Data excerpts
- - - - - - -

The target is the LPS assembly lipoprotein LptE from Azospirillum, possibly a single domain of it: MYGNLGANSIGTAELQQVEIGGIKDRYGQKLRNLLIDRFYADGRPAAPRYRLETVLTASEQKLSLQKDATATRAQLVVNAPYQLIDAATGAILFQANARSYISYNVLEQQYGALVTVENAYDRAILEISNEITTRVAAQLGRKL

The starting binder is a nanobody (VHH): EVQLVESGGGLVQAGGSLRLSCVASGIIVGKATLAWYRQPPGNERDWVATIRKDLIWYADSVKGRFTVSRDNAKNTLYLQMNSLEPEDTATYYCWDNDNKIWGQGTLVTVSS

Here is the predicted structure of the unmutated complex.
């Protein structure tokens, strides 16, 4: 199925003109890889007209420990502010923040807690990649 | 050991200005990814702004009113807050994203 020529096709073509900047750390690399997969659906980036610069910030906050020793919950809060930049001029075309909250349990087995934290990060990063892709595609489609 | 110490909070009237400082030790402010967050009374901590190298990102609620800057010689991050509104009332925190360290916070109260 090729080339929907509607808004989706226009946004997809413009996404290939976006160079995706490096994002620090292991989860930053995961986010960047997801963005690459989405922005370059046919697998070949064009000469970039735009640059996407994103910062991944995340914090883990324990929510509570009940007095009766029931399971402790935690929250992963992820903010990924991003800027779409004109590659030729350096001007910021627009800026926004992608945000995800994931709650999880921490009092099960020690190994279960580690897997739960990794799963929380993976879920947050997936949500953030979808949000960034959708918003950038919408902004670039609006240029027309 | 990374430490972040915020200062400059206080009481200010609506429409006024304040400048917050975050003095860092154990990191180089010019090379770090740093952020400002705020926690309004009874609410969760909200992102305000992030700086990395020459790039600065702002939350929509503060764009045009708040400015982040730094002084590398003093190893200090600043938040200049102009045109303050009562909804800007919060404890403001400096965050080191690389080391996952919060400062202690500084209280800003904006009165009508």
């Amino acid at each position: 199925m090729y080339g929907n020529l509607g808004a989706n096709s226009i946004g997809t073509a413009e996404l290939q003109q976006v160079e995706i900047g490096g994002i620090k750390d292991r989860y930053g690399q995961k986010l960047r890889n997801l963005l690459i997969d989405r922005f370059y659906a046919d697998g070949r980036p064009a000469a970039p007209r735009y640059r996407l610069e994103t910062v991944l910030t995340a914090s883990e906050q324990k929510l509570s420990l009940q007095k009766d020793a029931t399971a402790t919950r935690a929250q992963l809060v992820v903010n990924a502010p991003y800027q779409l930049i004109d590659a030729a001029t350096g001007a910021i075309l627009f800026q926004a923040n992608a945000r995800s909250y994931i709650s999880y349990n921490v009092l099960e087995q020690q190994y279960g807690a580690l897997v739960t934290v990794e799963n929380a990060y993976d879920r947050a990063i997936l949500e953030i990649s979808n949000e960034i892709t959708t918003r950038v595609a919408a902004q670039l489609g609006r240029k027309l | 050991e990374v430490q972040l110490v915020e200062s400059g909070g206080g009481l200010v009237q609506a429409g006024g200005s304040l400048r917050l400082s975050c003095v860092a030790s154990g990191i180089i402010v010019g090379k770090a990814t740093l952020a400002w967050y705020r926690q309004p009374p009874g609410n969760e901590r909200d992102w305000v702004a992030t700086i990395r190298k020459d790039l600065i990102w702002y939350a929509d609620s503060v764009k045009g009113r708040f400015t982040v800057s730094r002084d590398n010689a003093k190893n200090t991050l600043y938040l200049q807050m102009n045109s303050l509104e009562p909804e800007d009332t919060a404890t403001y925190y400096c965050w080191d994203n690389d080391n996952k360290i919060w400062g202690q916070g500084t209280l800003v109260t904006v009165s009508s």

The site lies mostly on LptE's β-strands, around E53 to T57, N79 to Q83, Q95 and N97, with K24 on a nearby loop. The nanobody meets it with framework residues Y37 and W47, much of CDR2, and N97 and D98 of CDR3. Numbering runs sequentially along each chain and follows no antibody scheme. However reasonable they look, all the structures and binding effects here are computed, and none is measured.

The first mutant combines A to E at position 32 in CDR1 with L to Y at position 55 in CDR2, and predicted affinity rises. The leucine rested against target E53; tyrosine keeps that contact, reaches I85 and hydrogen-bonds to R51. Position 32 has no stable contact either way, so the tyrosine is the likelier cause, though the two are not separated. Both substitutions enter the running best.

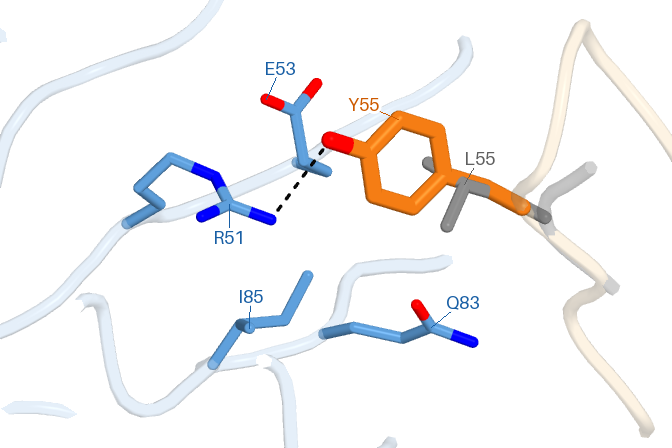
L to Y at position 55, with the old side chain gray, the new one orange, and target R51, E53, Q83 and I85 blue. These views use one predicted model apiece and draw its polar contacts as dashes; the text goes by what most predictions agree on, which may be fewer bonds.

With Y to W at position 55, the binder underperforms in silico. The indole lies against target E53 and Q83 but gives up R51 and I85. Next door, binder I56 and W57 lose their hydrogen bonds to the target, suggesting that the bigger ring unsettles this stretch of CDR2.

- - - - - - -

Copy out all the data above exactly, minus the images.

▶ WRITTEN REPLY:
The target is the LPS assembly lipoprotein LptE from Azospirillum, possibly a single domain of it: MYGNLGANSIGTAELQQVEIGGIKDRYGQKLRNLLIDRFYADGRPAAPRYRLETVLTASEQKLSLQKDATATRAQLVVNAPYQLIDAATGAILFQANARSYISYNVLEQQYGALVTVENAYDRAILEISNEITTRVAAQLGRKL

The starting binder is a nanobody (VHH): EVQLVESGGGLVQAGGSLRLSCVASGIIVGKATLAWYRQPPGNERDWVATIRKDLIWYADSVKGRFTVSRDNAKNTLYLQMNSLEPEDTATYYCWDNDNKIWGQGTLVTVSS

Here is the predicted structure of the unmutated complex.
């Protein structure tokens, strides 16, 4: 199925003109890889007209420990502010923040807690990649 | 050991200005990814702004009113807050994203 020529096709073509900047750390690399997969659906980036610069910030906050020793919950809060930049001029075309909250349990087995934290990060990063892709595609489609 | 110490909070009237400082030790402010967050009374901590190298990102609620800057010689991050509104009332925190360290916070109260 090729080339929907509607808004989706226009946004997809413009996404290939976006160079995706490096994002620090292991989860930053995961986010960047997801963005690459989405922005370059046919697998070949064009000469970039735009640059996407994103910062991944995340914090883990324990929510509570009940007095009766029931399971402790935690929250992963992820903010990924991003800027779409004109590659030729350096001007910021627009800026926004992608945000995800994931709650999880921490009092099960020690190994279960580690897997739960990794799963929380993976879920947050997936949500953030979808949000960034959708918003950038919408902004670039609006240029027309 | 990374430490972040915020200062400059206080009481200010609506429409006024304040400048917050975050003095860092154990990191180089010019090379770090740093952020400002705020926690309004009874609410969760909200992102305000992030700086990395020459790039600065702002939350929509503060764009045009708040400015982040730094002084590398003093190893200090600043938040200049102009045109303050009562909804800007919060404890403001400096965050080191690389080391996952919060400062202690500084209280800003904006009165009508």
């Amino acid at each position: 199925m090729y080339g929907n020529l509607g808004a989706n096709s226009i946004g997809t073509a413009e996404l290939q003109q976006v160079e995706i900047g490096g994002i620090k750390d292991r989860y930053g690399q995961k986010l960047r890889n997801l963005l690459i997969d989405r922005f370059y659906a046919d697998g070949r980036p064009a000469a970039p007209r735009y640059r996407l610069e994103t910062v991944l910030t995340a914090s883990e906050q324990k929510l509570s420990l009940q007095k009766d020793a029931t399971a402790t919950r935690a929250q992963l809060v992820v903010n990924a502010p991003y800027q779409l930049i004109d590659a030729a001029t350096g001007a910021i075309l627009f800026q926004a923040n992608a945000r995800s909250y994931i709650s999880y349990n921490v009092l099960e087995q020690q190994y279960g807690a580690l897997v739960t934290v990794e799963n929380a990060y993976d879920r947050a990063i997936l949500e953030i990649s979808n949000e960034i892709t959708t918003r950038v595609a919408a902004q670039l489609g609006r240029k027309l | 050991e990374v430490q972040l110490v915020e200062s400059g909070g206080g009481l200010v009237q609506a429409g006024g200005s304040l400048r917050l400082s975050c003095v860092a030790s154990g990191i180089i402010v010019g090379k770090a990814t740093l952020a400002w967050y705020r926690q309004p009374p009874g609410n969760e901590r909200d992102w305000v702004a992030t700086i990395r190298k020459d790039l600065i990102w702002y939350a929509d609620s503060v764009k045009g009113r708040f400015t982040v800057s730094r002084d590398n010689a003093k190893n200090t991050l600043y938040l200049q807050m102009n045109s303050l509104e009562p909804e800007d009332t919060a404890t403001y925190y400096c965050w080191d994203n690389d080391n996952k360290i919060w400062g202690q916070g500084t209280l800003v109260t904006v009165s009508s």

The site lies mostly on LptE's β-strands, around E53 to T57, N79 to Q83, Q95 and N97, with K24 on a nearby loop. The nanobody meets it with framework residues Y37 and W47, much of CDR2, and N97 and D98 of CDR3. Numbering runs sequentially along each chain and follows no antibody scheme. However reasonable they look, all the structures and binding effects here are computed, and none is measured.

The first mutant combines A to E at position 32 in CDR1 with L to Y at position 55 in CDR2, and predicted affinity rises. The leucine rested against target E53; tyrosine keeps that contact, reaches I85 and hydrogen-bonds to R51. Position 32 has no stable contact either way, so the tyrosine is the likelier cause, though the two are not separated. Both substitutions enter the running best.

L to Y at position 55, with the old side chain gray, the new one orange, and target R51, E53, Q83 and I85 blue. These views use one predicted model apiece and draw its polar contacts as dashes; the text goes by what most predictions agree on, which may be fewer bonds.

With Y to W at position 55, the binder underperforms in silico. The indole lies against target E53 and Q83 but gives up R51 and I85. Next door, binder I56 and W57 lose their hydrogen bonds to the target, suggesting that the bigger ring unsettles this stretch of CDR2.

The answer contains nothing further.